The Champions of Change Award by The World’s 50 Best Restaurants recognises and celebrates unsung heroes of the hospitality sector who are driving meaningful action and creating blueprints for a better world. This year a substantial donation will be made to each of the winner’s causes, allowing the recipients to continue building their initiatives and supporting long-term progress in the restaurant and food sphere. They are DieuveilMalonga, Olia Hercules and Alissa Timoshkina, and Koh Seng Choon, with Chefs in Africa, #CookForUkraine, and Dignity Kitchen projects.
Meet chef Dieuveil Malong
After moving to Germany at the age of 13, Dieuveil Malonga returned to his native Congo in his twenties and was immediately inspired by the young people he met. The budding chef travelled across the continent to research and refine his concept for Afro-fusion cuisine, but what he witnessed during his journey changed the course of his life. Driven by the problems that he saw, Malonga created Chefs in Africa in 2016, a ground-breaking online platform meant to help cooks overcome discrimination and lack of training, employment and equipment, and this network already counts more than 4,000 members.
In 2020, chef Malonga opened his first restaurant, Meza Malonga. At the heart of the eatery there is a culinary training program that every year helps 10 aspiring chefs receiving scholarships, learning essential cooking skills and taking English classes. Now Malong is planning to move his restaurant to Musanze in 2023, where he is already growing sustainable ingredients alongside local farmers and where he wants to expand the training program to 15 cooks per year.
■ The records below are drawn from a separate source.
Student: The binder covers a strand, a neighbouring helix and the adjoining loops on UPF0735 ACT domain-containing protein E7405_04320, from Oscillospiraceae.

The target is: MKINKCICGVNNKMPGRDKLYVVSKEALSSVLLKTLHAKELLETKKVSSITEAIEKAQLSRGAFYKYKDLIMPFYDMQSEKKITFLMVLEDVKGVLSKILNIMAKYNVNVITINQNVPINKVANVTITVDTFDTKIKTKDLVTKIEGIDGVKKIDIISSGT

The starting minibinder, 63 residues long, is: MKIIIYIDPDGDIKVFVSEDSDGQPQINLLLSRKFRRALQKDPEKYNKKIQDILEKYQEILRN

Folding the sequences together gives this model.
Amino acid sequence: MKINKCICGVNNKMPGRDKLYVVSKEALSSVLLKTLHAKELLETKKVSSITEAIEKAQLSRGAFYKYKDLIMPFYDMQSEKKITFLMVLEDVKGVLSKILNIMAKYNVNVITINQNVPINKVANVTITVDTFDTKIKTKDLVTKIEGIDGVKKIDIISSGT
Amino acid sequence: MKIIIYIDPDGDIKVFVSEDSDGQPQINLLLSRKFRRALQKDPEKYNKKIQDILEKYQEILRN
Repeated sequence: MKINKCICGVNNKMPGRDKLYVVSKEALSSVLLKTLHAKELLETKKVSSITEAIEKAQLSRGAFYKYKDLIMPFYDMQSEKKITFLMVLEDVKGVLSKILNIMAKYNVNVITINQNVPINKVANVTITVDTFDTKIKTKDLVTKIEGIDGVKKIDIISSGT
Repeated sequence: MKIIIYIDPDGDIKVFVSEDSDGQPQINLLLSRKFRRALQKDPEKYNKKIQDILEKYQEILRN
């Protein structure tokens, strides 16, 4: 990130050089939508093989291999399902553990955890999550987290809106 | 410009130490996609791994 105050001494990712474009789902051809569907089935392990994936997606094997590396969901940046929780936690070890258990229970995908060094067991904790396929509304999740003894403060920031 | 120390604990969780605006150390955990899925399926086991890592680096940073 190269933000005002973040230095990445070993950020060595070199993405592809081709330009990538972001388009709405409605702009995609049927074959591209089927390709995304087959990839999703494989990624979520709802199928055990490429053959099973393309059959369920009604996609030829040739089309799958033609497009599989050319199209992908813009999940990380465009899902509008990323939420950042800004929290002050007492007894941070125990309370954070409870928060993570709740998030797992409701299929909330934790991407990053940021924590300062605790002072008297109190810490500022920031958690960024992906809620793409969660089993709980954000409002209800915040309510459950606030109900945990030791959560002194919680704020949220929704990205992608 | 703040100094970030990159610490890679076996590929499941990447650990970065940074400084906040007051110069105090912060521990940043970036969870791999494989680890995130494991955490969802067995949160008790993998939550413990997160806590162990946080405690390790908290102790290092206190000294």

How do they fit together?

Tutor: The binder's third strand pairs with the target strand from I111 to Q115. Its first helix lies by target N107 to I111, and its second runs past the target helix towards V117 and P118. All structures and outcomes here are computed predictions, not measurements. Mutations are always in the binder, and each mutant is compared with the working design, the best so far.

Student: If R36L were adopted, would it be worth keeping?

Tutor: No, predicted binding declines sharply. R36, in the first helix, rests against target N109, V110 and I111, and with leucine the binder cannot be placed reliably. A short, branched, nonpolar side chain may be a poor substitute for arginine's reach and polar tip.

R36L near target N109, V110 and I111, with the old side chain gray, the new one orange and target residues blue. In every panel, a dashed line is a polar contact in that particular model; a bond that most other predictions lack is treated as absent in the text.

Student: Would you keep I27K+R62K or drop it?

About Olia Hercules and Alissa Timoshkina
Hercules grew up in Kakhova in Ukraine, while Timoshkina hails from Russia. Years later, the pair reconnected when they both switched careers to pursue their dreams of cooking for a living. In 2015, Hercules published an Ukrainian recipes cookbook, while Timoshkina married her passions for cinema and food to create a supper club called KinoVino. When war broke out in Ukraine, in a few weeks they launched #CookForUkraine, a restaurants-powered fundraising initiative for UNICEF. The project increases awareness about the humanitarian crisis and raises money to help children and families displaced by the conflict, while also providing a platform for Ukrainians and supporters to share recipes and the stories behind the dishes. By collaborating with restaurants in London to host special dinners and sell specific menu items to raise funds, #CookForUkraine raised and donated nearly £900,000 in charitable funds in late April. They are currently working on a hospitality-focused workplace scheme for Ukrainian refugees, a cooking school staffed by Ukrainian cooks, and more.
And finally, here’s Koh Seng Choon
In the first 50 years of his life, Koh Seng Choon was a successful businessman who studied abroad and founded his own management consultancy firm in the Lion City. In 2010, he gave up everything to open the first community food court in Asia managed by people with disabilities. He invested his life savings into the first , which opened in Singapore in 2010, and was later followed by a second location in Hong Kong in 2019. The social entrepreneur is adamant that most of the world look at people with disabilities the wrong way, while focusing on their abilities and creating an innovative program to teach them to be successful hawker stall operators, he positively influenced the lives of hundreds of people and their families. Dignity Kitchen was followed by other plans as part of his Project Dignity organization, such as a food security initiative for the needy and a second-hand book shop managed by people with disabilities and their mothers.